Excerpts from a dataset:
[Start of section]
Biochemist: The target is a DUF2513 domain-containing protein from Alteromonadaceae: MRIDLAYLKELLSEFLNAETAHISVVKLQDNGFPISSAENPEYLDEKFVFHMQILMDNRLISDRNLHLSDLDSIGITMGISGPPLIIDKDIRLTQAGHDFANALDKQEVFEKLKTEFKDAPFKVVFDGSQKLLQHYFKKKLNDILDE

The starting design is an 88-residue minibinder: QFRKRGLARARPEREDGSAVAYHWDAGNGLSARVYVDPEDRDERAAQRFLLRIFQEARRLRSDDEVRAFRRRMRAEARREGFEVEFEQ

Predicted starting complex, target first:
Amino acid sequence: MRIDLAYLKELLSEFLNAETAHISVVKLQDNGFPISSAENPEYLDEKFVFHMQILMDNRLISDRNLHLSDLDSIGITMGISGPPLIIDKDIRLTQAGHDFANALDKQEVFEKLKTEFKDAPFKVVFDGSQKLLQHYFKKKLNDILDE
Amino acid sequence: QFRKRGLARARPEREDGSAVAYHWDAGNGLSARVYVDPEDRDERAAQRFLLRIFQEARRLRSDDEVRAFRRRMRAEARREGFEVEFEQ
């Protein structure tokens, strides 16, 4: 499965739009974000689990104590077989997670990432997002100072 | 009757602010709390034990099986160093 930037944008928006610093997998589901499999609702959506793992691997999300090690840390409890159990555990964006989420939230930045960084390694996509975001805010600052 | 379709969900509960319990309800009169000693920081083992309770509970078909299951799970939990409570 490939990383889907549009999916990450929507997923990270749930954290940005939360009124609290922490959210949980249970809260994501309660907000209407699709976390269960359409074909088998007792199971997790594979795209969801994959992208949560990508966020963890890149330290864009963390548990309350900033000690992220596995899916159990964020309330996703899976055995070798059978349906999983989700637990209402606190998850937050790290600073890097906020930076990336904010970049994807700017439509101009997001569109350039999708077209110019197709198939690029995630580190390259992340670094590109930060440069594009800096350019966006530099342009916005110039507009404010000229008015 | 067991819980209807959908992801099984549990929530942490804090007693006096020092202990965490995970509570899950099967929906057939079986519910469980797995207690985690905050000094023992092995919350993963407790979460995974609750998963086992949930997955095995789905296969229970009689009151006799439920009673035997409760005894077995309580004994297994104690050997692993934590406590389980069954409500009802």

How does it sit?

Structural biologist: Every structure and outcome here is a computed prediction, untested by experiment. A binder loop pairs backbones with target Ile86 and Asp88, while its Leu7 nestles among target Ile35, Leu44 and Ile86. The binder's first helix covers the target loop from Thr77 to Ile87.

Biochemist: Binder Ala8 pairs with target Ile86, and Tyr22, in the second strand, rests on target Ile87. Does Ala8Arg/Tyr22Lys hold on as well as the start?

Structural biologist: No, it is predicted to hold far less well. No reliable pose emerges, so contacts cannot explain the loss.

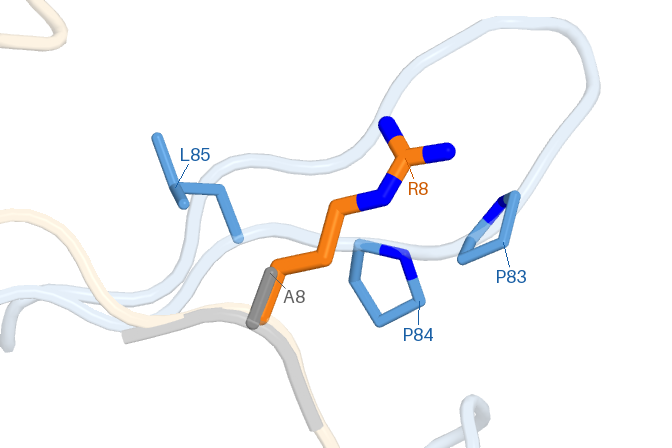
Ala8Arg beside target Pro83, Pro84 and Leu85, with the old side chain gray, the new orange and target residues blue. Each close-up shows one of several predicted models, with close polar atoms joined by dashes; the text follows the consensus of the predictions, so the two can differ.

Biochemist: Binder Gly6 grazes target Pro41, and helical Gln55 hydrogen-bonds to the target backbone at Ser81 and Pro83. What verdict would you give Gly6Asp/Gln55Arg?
[End of section]
▶ _Task objective_:
Give back every record above exactly as written, skipping each picture.

▶ _Solution to this problem_:
Biochemist: The target is a DUF2513 domain-containing protein from Alteromonadaceae: MRIDLAYLKELLSEFLNAETAHISVVKLQDNGFPISSAENPEYLDEKFVFHMQILMDNRLISDRNLHLSDLDSIGITMGISGPPLIIDKDIRLTQAGHDFANALDKQEVFEKLKTEFKDAPFKVVFDGSQKLLQHYFKKKLNDILDE

The starting design is an 88-residue minibinder: QFRKRGLARARPEREDGSAVAYHWDAGNGLSARVYVDPEDRDERAAQRFLLRIFQEARRLRSDDEVRAFRRRMRAEARREGFEVEFEQ

Predicted starting complex, target first:
Amino acid sequence: MRIDLAYLKELLSEFLNAETAHISVVKLQDNGFPISSAENPEYLDEKFVFHMQILMDNRLISDRNLHLSDLDSIGITMGISGPPLIIDKDIRLTQAGHDFANALDKQEVFEKLKTEFKDAPFKVVFDGSQKLLQHYFKKKLNDILDE
Amino acid sequence: QFRKRGLARARPEREDGSAVAYHWDAGNGLSARVYVDPEDRDERAAQRFLLRIFQEARRLRSDDEVRAFRRRMRAEARREGFEVEFEQ
């Protein structure tokens, strides 16, 4: 499965739009974000689990104590077989997670990432997002100072 | 009757602010709390034990099986160093 930037944008928006610093997998589901499999609702959506793992691997999300090690840390409890159990555990964006989420939230930045960084390694996509975001805010600052 | 379709969900509960319990309800009169000693920081083992309770509970078909299951799970939990409570 490939990383889907549009999916990450929507997923990270749930954290940005939360009124609290922490959210949980249970809260994501309660907000209407699709976390269960359409074909088998007792199971997790594979795209969801994959992208949560990508966020963890890149330290864009963390548990309350900033000690992220596995899916159990964020309330996703899976055995070798059978349906999983989700637990209402606190998850937050790290600073890097906020930076990336904010970049994807700017439509101009997001569109350039999708077209110019197709198939690029995630580190390259992340670094590109930060440069594009800096350019966006530099342009916005110039507009404010000229008015 | 067991819980209807959908992801099984549990929530942490804090007693006096020092202990965490995970509570899950099967929906057939079986519910469980797995207690985690905050000094023992092995919350993963407790979460995974609750998963086992949930997955095995789905296969229970009689009151006799439920009673035997409760005894077995309580004994297994104690050997692993934590406590389980069954409500009802």

How does it sit?

Structural biologist: Every structure and outcome here is a computed prediction, untested by experiment. A binder loop pairs backbones with target Ile86 and Asp88, while its Leu7 nestles among target Ile35, Leu44 and Ile86. The binder's first helix covers the target loop from Thr77 to Ile87.

Biochemist: Binder Ala8 pairs with target Ile86, and Tyr22, in the second strand, rests on target Ile87. Does Ala8Arg/Tyr22Lys hold on as well as the start?

Structural biologist: No, it is predicted to hold far less well. No reliable pose emerges, so contacts cannot explain the loss.

Ala8Arg beside target Pro83, Pro84 and Leu85, with the old side chain gray, the new orange and target residues blue. Each close-up shows one of several predicted models, with close polar atoms joined by dashes; the text follows the consensus of the predictions, so the two can differ.

Biochemist: Binder Gly6 grazes target Pro41, and helical Gln55 hydrogen-bonds to the target backbone at Ser81 and Pro83. What verdict would you give Gly6Asp/Gln55Arg?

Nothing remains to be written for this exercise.